• Warum, weshalb, wieso und weitere Fragen haben wir den Autoren von „Voll geschrieben“ gestellt. Tolle Antworten und ganz private Einblicke!

    BildDas Buch „Voll geschrieben“ ist nun seit 3 Monaten auf dem Markt. Die Geschichten sind so unterschiedlich wie das Leben. Aber wie kommen die Autoren zu diesen Geschichten.

    Hier die Antworten:

    Anna aus Zeuthen: „Die Rettung“

    Wie bist du auf die Idee Deiner Geschichte gekommen?
    Ich habe tatsächlich einfach angefangen zu schreiben. Meinen ersten Versuch habe ich verworfen und dann entstand die Geschichte, die ich ihnen zugesendet habe.

    Was hat dich dazu inspiriert?
    Wie schon gesagt, habe ich einfach begonnen zu schreiben, kann mir aber vorstellen, dass ich (unterbewusst) von gelesenen Geschichten beeinflusst wurde.
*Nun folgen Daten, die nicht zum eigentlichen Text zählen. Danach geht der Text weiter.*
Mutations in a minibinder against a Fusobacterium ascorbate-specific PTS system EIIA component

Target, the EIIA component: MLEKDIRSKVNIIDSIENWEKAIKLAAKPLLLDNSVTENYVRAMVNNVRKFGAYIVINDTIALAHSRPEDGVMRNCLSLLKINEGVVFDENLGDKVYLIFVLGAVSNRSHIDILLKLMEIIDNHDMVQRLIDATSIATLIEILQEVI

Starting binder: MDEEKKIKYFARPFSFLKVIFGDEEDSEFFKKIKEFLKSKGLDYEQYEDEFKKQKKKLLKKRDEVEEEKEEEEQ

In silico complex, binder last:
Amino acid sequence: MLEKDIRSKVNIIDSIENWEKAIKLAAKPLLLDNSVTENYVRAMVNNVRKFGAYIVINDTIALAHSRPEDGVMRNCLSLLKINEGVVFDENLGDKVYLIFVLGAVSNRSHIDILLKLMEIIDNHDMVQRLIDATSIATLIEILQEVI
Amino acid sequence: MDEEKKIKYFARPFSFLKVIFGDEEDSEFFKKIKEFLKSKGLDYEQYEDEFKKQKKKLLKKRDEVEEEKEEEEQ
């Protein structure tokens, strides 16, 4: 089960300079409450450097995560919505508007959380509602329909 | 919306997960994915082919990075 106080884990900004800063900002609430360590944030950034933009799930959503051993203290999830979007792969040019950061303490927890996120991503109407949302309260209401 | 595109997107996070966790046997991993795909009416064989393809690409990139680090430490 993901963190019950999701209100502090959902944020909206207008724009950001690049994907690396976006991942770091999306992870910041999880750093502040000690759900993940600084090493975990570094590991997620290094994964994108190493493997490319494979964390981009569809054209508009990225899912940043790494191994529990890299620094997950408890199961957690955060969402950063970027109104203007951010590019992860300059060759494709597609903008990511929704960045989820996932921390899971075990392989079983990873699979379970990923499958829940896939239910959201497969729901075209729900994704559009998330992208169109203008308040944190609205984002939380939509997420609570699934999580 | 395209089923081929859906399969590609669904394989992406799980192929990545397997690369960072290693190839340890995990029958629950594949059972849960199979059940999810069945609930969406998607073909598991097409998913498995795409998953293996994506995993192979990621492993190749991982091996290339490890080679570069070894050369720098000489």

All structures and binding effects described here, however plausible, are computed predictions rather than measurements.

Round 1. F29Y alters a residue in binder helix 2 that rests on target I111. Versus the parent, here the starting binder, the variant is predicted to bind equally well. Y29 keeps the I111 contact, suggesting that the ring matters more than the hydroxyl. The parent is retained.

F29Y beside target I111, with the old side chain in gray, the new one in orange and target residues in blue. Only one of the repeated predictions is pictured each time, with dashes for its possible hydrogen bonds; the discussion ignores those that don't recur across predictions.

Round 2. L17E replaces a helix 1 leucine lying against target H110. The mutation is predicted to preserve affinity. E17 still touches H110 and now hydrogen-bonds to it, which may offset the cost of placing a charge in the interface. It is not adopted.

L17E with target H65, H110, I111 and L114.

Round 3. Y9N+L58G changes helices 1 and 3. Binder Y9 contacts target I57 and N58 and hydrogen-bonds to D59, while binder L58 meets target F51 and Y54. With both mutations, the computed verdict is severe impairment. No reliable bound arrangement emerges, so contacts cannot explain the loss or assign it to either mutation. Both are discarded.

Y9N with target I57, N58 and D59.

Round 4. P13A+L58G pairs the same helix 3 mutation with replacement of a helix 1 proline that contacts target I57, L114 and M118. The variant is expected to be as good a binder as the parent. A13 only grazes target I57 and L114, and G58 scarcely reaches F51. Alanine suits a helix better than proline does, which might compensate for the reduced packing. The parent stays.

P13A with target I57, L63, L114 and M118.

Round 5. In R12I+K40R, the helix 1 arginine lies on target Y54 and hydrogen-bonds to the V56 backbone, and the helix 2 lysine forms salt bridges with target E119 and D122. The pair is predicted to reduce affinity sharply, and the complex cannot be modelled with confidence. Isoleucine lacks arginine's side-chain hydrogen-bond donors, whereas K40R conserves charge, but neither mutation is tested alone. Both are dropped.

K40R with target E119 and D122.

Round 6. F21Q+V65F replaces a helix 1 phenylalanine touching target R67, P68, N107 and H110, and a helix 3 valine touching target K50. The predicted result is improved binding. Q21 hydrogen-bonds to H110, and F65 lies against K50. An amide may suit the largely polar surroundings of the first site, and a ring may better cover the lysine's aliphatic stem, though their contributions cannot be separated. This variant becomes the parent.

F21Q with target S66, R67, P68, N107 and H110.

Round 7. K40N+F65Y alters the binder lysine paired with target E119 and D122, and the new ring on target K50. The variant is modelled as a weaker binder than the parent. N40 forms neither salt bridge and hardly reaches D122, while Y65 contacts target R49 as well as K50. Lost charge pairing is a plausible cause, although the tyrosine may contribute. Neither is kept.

    Welche Art von Geschichten schreibst du gern?
    Am liebsten schreibe ich Fantasygeschichten, möchte aber in nächster Zeit auch mal etwas Anderes ausprobieren. Tatsächlich habe ich vor Kurzem eine Kurzgeschichte geschrieben, die durchaus real sein könnte.

    Hast du unter bekannten Autoren ein Vorbild?
    Ja, in diesem Bereich bewundere ich J.K. Rowling ganz besonders. Ich liebe ihre Harry Potter Reihe (das sind übrigens meine Lieblingssbücher) und bin sehr froh, dass sie diese Welt erschaffen hat.
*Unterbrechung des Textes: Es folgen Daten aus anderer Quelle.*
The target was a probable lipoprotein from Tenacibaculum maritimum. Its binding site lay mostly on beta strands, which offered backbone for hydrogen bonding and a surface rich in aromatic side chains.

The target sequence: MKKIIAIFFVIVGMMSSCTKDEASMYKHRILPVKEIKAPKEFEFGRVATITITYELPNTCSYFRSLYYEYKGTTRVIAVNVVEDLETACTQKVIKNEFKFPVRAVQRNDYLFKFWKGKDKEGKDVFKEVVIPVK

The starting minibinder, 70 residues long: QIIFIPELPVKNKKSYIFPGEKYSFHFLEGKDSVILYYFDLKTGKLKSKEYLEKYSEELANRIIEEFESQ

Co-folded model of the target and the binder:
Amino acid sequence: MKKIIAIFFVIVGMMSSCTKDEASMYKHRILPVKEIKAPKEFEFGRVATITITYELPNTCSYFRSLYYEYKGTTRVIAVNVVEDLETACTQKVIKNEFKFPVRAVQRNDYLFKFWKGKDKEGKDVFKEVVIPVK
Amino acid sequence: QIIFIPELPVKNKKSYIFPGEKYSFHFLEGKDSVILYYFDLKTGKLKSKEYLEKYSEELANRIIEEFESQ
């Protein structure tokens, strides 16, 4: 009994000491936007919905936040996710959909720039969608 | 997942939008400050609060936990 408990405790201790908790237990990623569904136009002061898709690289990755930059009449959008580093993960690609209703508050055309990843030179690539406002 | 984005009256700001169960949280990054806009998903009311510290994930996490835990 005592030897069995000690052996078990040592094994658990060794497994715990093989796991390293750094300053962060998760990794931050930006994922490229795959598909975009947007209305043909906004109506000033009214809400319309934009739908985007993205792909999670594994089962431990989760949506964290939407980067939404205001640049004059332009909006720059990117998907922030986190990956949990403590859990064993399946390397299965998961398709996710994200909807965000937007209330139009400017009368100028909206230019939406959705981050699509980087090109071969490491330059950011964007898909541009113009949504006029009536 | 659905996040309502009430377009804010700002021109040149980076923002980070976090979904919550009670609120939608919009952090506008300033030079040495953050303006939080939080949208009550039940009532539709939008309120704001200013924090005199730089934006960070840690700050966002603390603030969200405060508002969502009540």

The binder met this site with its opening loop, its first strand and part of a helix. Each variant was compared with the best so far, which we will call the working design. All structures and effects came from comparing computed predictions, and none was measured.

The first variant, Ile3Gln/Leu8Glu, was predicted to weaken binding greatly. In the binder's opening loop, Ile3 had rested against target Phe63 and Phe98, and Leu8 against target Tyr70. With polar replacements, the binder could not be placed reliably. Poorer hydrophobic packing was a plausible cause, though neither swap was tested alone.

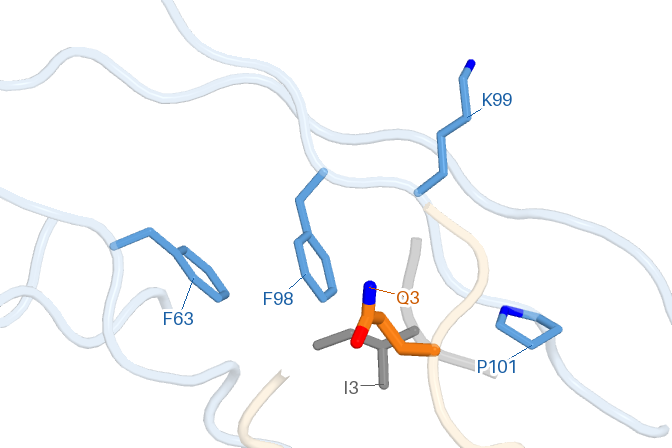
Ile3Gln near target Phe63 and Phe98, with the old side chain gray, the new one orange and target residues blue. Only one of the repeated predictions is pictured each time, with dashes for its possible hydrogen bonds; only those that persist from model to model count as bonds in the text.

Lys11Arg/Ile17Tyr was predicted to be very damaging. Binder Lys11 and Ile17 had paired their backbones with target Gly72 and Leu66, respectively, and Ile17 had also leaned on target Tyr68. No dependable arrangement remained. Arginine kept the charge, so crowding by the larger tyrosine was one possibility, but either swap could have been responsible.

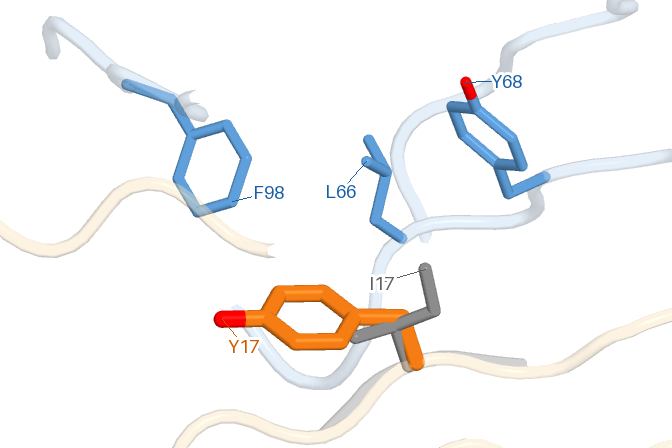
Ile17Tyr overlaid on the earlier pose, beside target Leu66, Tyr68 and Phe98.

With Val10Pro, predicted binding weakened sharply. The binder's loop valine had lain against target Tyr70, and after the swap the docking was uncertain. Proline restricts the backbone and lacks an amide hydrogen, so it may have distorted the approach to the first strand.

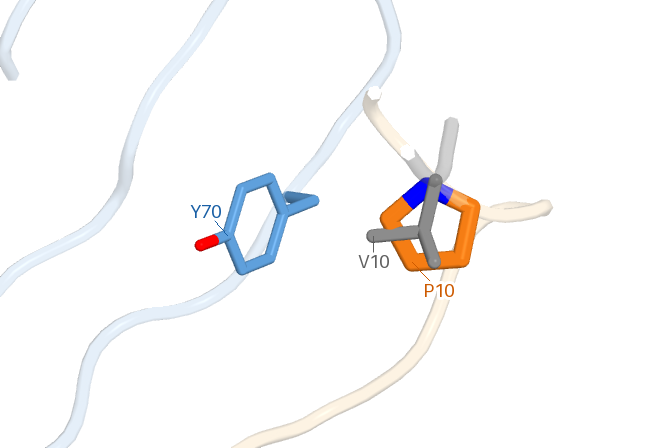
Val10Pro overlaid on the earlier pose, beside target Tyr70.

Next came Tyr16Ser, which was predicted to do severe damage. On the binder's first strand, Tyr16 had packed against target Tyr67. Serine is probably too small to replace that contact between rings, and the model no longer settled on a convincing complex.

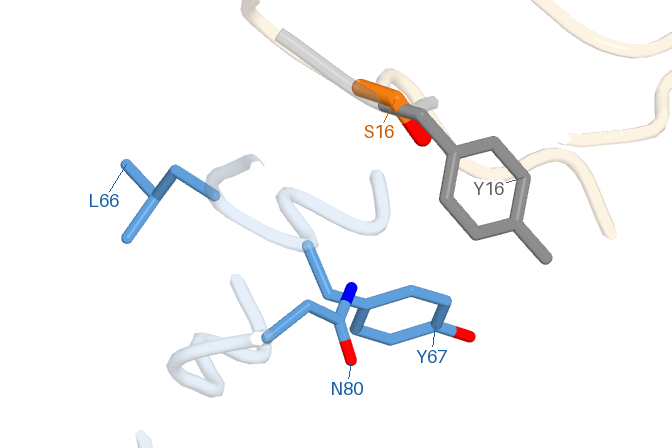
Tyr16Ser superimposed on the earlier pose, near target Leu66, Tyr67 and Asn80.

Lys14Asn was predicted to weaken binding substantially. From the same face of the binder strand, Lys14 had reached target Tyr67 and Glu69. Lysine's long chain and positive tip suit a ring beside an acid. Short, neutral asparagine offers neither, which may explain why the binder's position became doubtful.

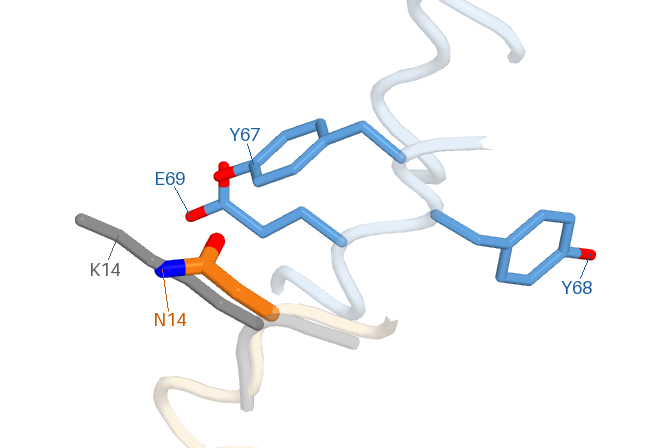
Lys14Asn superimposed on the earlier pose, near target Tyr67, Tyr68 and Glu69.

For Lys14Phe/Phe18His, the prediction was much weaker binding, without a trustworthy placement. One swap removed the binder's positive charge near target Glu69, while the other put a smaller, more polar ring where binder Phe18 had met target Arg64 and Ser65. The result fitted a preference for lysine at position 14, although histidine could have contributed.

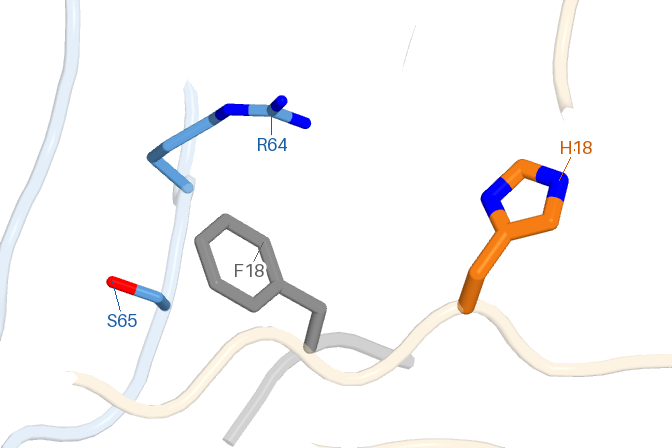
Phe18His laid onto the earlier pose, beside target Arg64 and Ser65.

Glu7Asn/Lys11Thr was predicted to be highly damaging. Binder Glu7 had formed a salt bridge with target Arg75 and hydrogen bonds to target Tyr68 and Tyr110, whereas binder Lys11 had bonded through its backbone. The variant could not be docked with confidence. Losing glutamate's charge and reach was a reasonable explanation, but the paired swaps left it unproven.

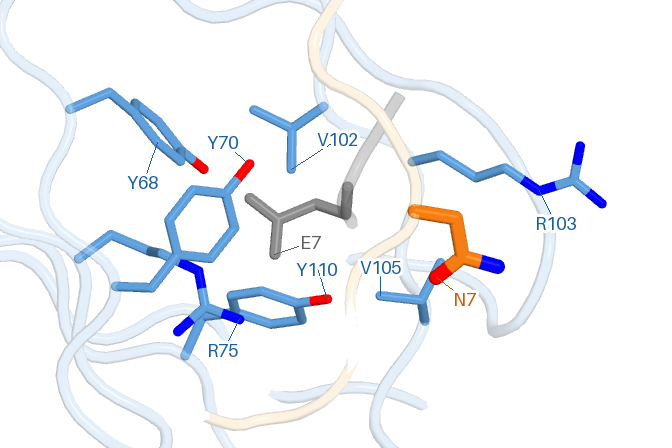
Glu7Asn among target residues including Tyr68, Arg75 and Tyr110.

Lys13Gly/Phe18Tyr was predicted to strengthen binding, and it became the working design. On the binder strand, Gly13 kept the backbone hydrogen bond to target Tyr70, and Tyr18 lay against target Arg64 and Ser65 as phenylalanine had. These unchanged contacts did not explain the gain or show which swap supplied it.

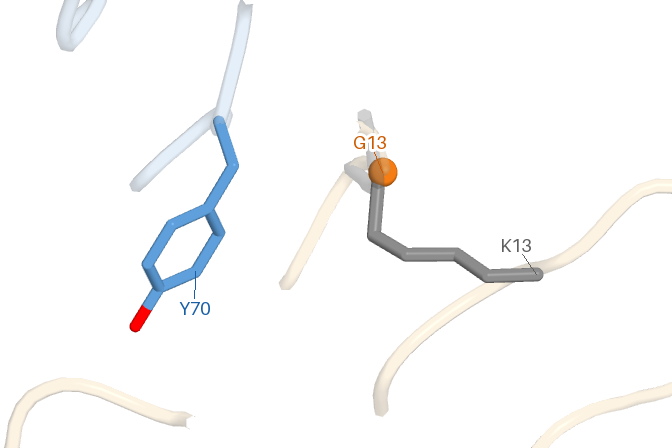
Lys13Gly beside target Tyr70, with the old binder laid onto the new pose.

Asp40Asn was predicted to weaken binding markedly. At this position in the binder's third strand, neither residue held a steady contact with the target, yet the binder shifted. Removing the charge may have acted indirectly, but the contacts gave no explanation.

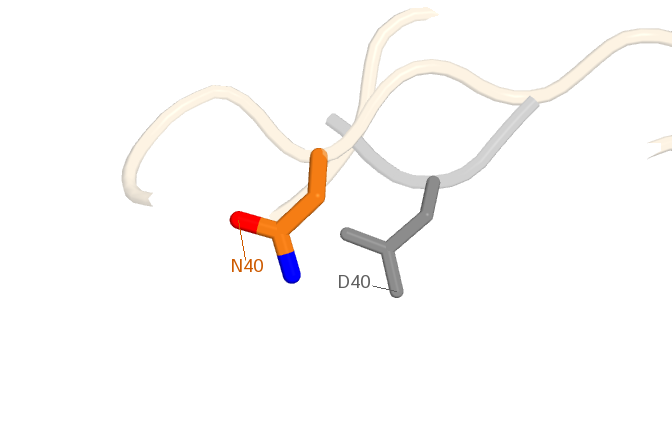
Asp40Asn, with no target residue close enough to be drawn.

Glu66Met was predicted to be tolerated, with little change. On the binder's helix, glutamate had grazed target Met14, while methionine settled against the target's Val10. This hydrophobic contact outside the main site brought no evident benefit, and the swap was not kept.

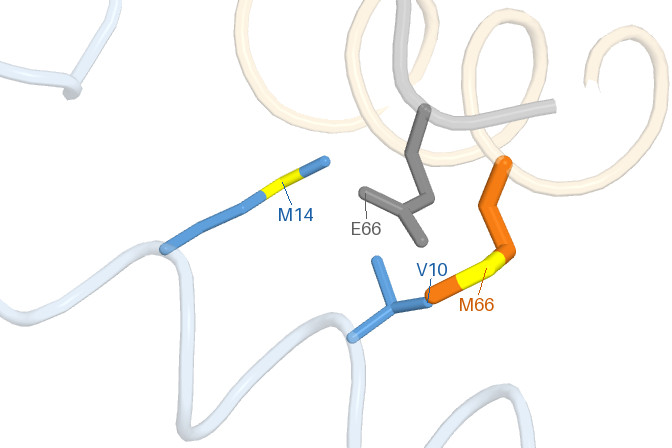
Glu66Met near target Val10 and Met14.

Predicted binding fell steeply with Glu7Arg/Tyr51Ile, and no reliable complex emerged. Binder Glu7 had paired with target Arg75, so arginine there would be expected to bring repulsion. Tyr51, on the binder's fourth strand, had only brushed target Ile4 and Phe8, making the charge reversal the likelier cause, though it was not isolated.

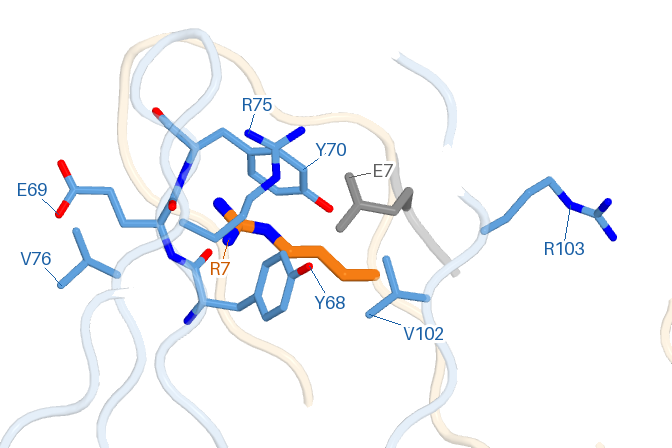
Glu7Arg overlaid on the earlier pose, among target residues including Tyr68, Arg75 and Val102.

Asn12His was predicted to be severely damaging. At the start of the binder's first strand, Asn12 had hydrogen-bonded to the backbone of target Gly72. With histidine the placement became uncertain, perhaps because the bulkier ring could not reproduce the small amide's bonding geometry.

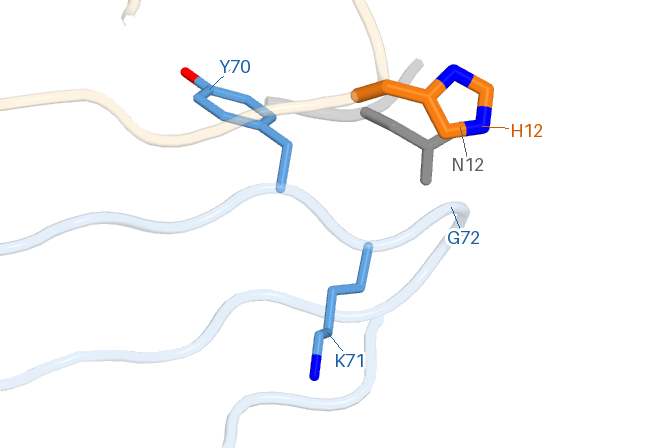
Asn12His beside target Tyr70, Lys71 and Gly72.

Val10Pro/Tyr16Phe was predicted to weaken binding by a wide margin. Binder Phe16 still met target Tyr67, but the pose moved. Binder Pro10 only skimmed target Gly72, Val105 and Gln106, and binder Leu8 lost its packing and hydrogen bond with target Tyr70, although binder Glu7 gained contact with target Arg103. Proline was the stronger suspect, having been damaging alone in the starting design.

    Welche Art von Büchern liest du persönlich gern?
    Am liebsten lese ich Fantasybücher, aber auch gerne mal etwas Anderes, wie z.B. Science Fiction.

    Mit welchen drei Worten würdest du dich beschreiben?
    kreativ, zurückhaltend, zielstrebig

    Was bringt dich zum Lachen?
    In gewisser Weise kommt es natürlich auf meine Stimmung an. Manchmal regen mich alberne Witze und Verhalten total auf, an einem anderen Tag kann ich aber auch darüber lachen.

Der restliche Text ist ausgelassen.